We should try to explain Oprah Winfrey in terms of production, not consumption. She is internally driven to blaze new paths. She is forced to place her wealth and reputation on the line. She is not doing this in order to accumulate more consumer goods. She is running out of time, the crucial consumer good. She is allocating this most scarce of all resources to production.

Her problem is that it is not clear how best to do this. She had three main options. She could give it away. She could stick with the network and reach millions of women. She could start her own network. She cannot know for sure which is the most cost-effective way to do this. This decision is a huge one, given her level of wealth. I described it in 2003 as the horror of being Oprah. But to explain her motivation in terms of personal consumption would be to misunderstand her motives.

Production is for consumption – just not our own consumption.

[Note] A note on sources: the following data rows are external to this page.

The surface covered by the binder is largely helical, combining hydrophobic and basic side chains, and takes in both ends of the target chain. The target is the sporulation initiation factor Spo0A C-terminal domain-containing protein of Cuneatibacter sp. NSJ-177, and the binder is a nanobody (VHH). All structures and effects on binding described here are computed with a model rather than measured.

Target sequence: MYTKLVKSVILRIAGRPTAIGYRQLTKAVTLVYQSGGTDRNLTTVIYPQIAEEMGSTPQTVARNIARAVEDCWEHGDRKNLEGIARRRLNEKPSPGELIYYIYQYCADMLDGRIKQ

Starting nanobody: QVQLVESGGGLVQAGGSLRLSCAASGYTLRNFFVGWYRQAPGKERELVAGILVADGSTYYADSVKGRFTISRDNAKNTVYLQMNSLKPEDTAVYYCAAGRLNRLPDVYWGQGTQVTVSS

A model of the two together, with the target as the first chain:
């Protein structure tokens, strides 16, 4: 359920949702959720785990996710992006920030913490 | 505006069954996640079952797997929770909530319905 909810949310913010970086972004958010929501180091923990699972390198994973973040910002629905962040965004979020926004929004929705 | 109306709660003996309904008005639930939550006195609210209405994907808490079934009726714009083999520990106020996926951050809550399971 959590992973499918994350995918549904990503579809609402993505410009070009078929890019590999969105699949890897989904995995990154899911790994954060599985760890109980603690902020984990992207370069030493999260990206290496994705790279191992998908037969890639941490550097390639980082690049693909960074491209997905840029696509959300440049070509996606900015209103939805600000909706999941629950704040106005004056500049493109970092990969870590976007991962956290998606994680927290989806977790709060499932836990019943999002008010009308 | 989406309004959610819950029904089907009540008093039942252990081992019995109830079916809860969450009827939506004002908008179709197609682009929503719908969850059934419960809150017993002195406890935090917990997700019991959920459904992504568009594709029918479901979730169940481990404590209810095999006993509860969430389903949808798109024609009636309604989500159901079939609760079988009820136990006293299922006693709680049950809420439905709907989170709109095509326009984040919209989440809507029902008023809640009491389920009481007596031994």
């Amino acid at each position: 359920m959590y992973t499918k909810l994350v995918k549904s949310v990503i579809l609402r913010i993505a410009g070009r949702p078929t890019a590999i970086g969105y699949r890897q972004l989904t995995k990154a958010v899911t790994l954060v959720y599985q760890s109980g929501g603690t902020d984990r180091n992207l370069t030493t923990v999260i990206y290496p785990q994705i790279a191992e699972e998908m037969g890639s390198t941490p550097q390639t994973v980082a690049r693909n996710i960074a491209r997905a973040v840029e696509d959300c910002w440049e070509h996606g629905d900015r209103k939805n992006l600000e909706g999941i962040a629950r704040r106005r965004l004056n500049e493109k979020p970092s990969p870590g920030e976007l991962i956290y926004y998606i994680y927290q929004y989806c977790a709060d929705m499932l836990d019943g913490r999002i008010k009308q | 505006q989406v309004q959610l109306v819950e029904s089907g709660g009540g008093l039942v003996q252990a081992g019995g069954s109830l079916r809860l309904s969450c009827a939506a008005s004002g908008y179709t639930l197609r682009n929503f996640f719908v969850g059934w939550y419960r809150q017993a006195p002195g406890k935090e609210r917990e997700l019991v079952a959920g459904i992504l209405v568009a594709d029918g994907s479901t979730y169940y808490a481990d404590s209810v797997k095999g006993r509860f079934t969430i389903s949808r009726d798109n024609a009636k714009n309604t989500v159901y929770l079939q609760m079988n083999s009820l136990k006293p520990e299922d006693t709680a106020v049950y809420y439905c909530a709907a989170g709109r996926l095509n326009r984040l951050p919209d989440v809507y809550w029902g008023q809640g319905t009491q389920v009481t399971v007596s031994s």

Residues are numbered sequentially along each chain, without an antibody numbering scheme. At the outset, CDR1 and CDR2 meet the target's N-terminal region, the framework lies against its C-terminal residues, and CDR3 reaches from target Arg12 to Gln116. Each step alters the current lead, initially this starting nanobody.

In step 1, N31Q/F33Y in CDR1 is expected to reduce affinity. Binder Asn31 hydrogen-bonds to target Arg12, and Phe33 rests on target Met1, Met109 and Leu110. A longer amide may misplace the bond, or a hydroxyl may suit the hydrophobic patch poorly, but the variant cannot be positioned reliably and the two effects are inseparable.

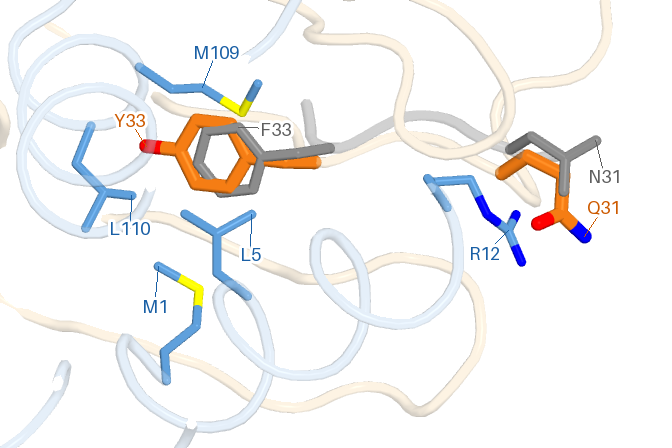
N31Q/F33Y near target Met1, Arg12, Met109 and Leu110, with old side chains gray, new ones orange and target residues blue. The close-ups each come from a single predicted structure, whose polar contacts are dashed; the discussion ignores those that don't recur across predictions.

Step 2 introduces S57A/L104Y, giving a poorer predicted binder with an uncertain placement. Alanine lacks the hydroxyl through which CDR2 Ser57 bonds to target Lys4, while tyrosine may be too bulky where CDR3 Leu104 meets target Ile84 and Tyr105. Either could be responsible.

Production is for accumulating the tools of consumption – just not our consumption.

Production can be used for service. Apart from violence, it must be used for service if it is to increase.

Production says, “He who dies with the most tools wins.” This is in contrast to “He who dies with the most toys wins.”

The chief motivation of the true believer is not his consumption. It is someone else’s consumption.

The chief motivation of the peaceful social reformer is the accumulation of capital: the tools of sustainable, self-reinforcing social change.

CONCLUSION

Christianity speaks of redemption. What is its meaning? To buy back.

Capital accumulation is one means of redeeming the world from evil. It illustrates success. It enables success.

Capitalism is more than a social system for growing the pie. It is a system for learning the ways of economic growth. Production is a legitimate goal. It is not a goal for its own sake. Idolatry is pursuing anything other than God for its own sake. So, production is not for its own sake. But neither is consumption. And neither is production solely for consumption: “more for me in history.” That is Mammon. Avoid it.